People treat the context window as either infinite ('paste everything') or as memory that persists between chats — both wrong, and both cause failures. Knowing it's a shared, finite budget explains why a huge paste degrades answers (signal gets diluted, and the reply gets starved of room), why Claude 'forgets' something from far back in a long chat, and why a fresh chat doesn't remember the last one. That model tells you when to trim, when to summarise, and when to start over.

When to use it

Any long conversation, large-document work, or task where you're tempted to paste a lot.

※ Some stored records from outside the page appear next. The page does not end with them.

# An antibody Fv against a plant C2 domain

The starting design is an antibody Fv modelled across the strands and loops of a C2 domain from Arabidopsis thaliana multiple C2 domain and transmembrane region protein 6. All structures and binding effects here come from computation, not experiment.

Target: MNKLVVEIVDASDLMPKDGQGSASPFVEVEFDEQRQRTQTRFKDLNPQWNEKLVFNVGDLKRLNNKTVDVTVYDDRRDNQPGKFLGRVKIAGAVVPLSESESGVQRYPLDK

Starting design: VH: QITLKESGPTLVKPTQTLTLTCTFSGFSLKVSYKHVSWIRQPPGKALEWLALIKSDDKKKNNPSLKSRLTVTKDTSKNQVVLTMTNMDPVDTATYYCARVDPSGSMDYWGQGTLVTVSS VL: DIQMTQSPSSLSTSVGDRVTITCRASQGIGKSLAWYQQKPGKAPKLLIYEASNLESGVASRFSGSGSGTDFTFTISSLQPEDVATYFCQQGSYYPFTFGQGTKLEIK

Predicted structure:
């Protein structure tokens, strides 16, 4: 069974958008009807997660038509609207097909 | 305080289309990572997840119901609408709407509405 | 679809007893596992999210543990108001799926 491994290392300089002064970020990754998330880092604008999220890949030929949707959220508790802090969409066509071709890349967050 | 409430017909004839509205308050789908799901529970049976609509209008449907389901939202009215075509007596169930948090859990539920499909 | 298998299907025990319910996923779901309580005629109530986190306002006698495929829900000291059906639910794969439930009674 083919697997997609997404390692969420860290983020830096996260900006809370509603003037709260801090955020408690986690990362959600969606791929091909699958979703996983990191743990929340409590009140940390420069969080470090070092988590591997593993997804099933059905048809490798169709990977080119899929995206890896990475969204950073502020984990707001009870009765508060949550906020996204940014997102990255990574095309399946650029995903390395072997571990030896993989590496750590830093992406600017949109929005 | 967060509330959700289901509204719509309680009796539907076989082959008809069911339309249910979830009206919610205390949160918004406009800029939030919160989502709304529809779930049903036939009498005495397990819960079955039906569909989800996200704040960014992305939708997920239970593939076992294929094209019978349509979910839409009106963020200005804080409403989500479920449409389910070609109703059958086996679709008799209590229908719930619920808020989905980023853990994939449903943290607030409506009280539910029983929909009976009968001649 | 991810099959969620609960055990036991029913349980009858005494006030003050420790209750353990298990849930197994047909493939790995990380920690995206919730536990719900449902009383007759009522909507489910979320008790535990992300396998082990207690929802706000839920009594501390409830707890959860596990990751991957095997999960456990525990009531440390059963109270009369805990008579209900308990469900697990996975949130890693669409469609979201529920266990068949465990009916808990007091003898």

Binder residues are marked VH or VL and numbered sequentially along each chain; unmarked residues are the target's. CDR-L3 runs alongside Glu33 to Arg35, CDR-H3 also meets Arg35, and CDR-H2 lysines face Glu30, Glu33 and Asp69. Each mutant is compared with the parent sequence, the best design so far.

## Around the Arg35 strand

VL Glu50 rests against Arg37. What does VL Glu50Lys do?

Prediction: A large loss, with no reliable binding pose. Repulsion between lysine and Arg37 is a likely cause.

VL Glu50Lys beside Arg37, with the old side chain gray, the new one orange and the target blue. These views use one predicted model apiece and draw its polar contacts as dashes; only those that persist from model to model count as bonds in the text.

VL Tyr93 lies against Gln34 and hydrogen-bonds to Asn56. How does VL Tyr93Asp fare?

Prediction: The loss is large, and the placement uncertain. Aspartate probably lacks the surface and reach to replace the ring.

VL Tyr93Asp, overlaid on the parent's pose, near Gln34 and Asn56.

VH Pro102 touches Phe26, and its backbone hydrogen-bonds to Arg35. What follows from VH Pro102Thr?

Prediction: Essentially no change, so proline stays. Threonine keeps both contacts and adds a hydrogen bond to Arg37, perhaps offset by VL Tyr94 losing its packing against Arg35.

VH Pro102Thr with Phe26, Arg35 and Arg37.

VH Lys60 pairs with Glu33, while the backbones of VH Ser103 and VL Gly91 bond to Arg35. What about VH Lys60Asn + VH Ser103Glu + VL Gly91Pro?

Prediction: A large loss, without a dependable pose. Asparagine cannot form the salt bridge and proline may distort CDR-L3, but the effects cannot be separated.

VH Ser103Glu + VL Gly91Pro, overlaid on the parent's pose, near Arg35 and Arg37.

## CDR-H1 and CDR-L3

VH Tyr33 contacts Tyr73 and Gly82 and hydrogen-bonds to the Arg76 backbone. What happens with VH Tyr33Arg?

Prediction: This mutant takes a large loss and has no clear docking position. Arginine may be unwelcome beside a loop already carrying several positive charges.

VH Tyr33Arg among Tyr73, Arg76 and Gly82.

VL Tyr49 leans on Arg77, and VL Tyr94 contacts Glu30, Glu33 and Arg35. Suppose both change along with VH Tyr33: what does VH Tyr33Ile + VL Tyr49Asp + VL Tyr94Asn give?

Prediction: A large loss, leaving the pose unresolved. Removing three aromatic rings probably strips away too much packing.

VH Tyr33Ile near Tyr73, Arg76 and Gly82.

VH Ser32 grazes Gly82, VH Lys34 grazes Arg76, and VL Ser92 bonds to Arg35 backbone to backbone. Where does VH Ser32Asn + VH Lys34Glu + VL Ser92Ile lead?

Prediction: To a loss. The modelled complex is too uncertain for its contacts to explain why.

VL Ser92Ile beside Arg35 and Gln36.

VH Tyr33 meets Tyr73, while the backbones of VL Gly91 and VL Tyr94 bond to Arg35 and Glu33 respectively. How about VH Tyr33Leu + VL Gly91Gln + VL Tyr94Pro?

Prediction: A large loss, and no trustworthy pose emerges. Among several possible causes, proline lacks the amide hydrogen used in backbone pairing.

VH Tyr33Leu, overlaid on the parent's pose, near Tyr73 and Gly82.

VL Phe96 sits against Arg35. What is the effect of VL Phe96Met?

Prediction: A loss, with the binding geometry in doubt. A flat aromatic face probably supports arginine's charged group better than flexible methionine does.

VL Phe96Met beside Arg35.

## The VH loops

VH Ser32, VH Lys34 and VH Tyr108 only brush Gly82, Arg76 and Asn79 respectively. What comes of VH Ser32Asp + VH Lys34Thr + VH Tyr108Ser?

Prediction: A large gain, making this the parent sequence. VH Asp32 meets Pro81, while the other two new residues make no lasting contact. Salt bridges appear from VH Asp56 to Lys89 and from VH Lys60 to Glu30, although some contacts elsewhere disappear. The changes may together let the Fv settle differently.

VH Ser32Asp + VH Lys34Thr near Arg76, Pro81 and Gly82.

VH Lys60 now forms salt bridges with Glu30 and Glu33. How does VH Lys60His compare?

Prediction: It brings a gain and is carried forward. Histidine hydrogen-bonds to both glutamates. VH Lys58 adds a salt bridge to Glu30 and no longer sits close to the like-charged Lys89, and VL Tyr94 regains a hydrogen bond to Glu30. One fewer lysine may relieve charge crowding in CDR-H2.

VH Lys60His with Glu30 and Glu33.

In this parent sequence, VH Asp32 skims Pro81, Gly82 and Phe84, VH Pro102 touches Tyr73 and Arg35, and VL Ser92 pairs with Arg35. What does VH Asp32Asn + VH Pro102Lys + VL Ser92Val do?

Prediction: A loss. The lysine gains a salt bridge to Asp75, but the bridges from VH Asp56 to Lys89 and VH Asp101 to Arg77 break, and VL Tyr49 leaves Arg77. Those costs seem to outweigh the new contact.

Understanding the budget is what makes context engineering possible.

When not to use it

Short, self-contained prompts where you're nowhere near the limit — you don't need to think about the budget for a two-line question.

Prompt

I'm working with <describe: a long doc / a long chat / a big codebase>. Before I paste, help me budget the context window: what's essential to include, what I can summarise instead, and what I should leave out — so the answer has room and the signal isn't diluted.

Example

Instead of pasting a 200-page manual to ask three questions, you paste the two relevant chapters; the answer is sharper because Claude isn't hunting for your questions inside a haystack, and there's plenty of window left for a full response.

Advanced version

For work that outgrows the window, keep a running summary you carry forward — distil the conversation to its decisions and open questions, start fresh with that summary as the seed, and you get continuity without dragging the entire history along.

Common mistakes

  • Assuming a bigger window means you should fill it — dilution still hurts quality.
  • Expecting a new chat to remember an old one; context doesn't persist unless you re-supply it.
  • Pasting so much input there's little room left for a thorough answer.